Back in town I went straight to the tourist centre. There was lots of cool stuff on display, if I’d had more time I’d’ve liked to have checked more of it out. The town model was pretty interesting though, and showed the scale of the relocations and the mine.
At the information desk a friendly lady explained that you could only get tickets via the website and gave me the wifi password. I sat and struggled with this for a very stupid reason – the website refused to accept my credit card. I tried several times with mounting panic and each time it gave me an error right after I confirmed all my details.
I didn’t know this at the time, but later found out from my cousins (who had been living in Stockholm for a few months) that you need a Swedish card/bank account to buy stuff online in Sweden. I haven’t been able to confirm this but what the hell kind of system is that?! I was able to prebook all my flights, accommodation and other train tickets well in advance from home with no issues, and the whole thing made no sense to me. In fact the only reason I hadn’t booked my Abisko ticket from home was because I’d heard about a thing called the Arctic Circle Pass and was keen to get that rather….but it turns out you can only get that in person, in Stockholm…none of it made any sense.
Anyway, by this point I was frantically whatsapping my mom back home and explaining it all to her (hooray for matching timezones) and trying to walk her through the booking process remotely. She was having no luck either.
Meanwhile I overheard a conversation from the info desk – someone else was having the same trouble I was. I eavesdropped a bit and heard the info desk lady offer to buy the tickets with the company card in exchange for cash. With this ray of hope I frantically typed to my mom (who was now on the phone to the bank and raging that nothing was working) to wait, and that someone was going to help me.

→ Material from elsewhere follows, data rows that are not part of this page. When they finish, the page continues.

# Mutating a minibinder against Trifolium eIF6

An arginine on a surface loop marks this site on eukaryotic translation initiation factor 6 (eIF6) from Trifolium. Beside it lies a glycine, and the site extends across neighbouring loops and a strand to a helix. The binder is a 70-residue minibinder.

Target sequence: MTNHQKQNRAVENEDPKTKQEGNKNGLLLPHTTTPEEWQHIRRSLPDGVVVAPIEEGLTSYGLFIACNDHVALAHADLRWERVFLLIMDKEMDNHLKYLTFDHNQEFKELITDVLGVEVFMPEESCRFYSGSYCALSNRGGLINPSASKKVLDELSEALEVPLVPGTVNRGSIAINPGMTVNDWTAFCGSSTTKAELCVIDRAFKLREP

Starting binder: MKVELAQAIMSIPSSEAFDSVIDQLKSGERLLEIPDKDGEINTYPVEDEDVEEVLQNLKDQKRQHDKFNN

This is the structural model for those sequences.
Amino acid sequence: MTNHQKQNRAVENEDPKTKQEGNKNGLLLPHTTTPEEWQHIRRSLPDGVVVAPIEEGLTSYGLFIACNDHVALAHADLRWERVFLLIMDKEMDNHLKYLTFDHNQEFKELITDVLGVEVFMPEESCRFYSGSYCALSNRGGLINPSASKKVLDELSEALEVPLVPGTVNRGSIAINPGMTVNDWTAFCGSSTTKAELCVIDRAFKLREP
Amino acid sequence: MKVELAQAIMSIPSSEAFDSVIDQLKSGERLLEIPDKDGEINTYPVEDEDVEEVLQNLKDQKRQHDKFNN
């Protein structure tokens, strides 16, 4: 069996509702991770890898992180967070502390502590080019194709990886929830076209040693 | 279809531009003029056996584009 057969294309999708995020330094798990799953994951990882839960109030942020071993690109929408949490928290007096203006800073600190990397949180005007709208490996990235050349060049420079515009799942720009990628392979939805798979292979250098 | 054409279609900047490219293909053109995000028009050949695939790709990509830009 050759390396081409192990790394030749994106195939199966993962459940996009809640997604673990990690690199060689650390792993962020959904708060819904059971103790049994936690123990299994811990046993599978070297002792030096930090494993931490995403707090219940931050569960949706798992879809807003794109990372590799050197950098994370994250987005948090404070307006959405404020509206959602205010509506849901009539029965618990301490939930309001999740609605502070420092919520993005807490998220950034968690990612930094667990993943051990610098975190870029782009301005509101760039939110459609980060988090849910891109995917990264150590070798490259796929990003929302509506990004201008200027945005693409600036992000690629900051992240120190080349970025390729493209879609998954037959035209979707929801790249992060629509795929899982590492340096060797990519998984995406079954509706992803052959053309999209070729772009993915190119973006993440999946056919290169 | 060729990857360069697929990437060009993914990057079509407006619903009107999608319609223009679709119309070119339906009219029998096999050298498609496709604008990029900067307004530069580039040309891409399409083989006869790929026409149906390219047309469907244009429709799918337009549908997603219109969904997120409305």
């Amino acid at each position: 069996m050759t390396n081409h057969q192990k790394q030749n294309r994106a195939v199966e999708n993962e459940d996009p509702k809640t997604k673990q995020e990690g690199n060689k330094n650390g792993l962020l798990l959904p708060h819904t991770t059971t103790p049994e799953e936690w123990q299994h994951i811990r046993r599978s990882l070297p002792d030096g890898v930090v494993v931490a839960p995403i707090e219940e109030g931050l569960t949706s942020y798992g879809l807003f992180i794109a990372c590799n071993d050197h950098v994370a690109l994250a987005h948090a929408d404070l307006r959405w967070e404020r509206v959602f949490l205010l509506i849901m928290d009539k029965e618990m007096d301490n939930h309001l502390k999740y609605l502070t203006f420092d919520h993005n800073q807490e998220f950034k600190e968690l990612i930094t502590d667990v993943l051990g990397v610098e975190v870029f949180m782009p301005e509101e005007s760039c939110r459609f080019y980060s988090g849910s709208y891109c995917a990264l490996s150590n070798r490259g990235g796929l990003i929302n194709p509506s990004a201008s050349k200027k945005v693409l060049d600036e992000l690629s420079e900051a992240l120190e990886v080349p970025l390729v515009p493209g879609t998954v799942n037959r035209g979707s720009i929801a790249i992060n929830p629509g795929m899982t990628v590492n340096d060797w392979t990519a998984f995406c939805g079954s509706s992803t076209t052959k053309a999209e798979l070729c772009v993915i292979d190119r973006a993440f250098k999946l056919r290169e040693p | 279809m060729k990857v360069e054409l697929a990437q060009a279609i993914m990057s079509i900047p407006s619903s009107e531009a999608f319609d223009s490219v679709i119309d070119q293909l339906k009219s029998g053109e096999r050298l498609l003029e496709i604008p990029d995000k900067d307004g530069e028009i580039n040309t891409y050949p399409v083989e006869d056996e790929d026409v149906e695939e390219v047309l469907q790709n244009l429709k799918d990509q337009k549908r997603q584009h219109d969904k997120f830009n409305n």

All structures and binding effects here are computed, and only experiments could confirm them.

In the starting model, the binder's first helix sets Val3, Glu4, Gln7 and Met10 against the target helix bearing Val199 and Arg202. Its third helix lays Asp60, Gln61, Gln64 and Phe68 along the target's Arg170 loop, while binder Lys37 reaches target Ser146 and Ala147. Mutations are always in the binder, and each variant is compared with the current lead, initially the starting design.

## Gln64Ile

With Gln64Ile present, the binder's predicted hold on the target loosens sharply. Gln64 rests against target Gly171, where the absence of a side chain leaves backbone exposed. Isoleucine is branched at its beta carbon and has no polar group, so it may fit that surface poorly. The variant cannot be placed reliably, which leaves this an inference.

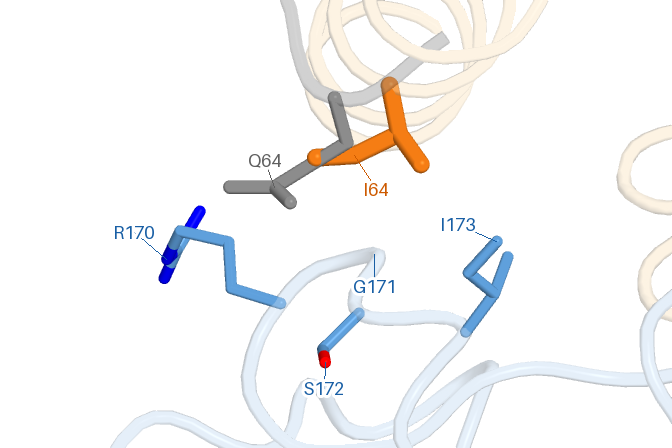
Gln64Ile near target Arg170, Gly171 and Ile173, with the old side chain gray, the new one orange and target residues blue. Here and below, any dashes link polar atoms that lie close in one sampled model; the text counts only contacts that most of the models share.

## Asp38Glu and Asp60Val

I frantically interrupted the help desk lady and the Korean tourist and told them I had the same issue and begged for the same solution. I honestly don’t know what I would have done without that lady, she bought the tickets and printed them out and was so helpful.
Meanwhile the sun was setting; I ran back to the hostel and then headed back to the centrum to wait for the bus to the concert, grateful the train ticket saga was finally over.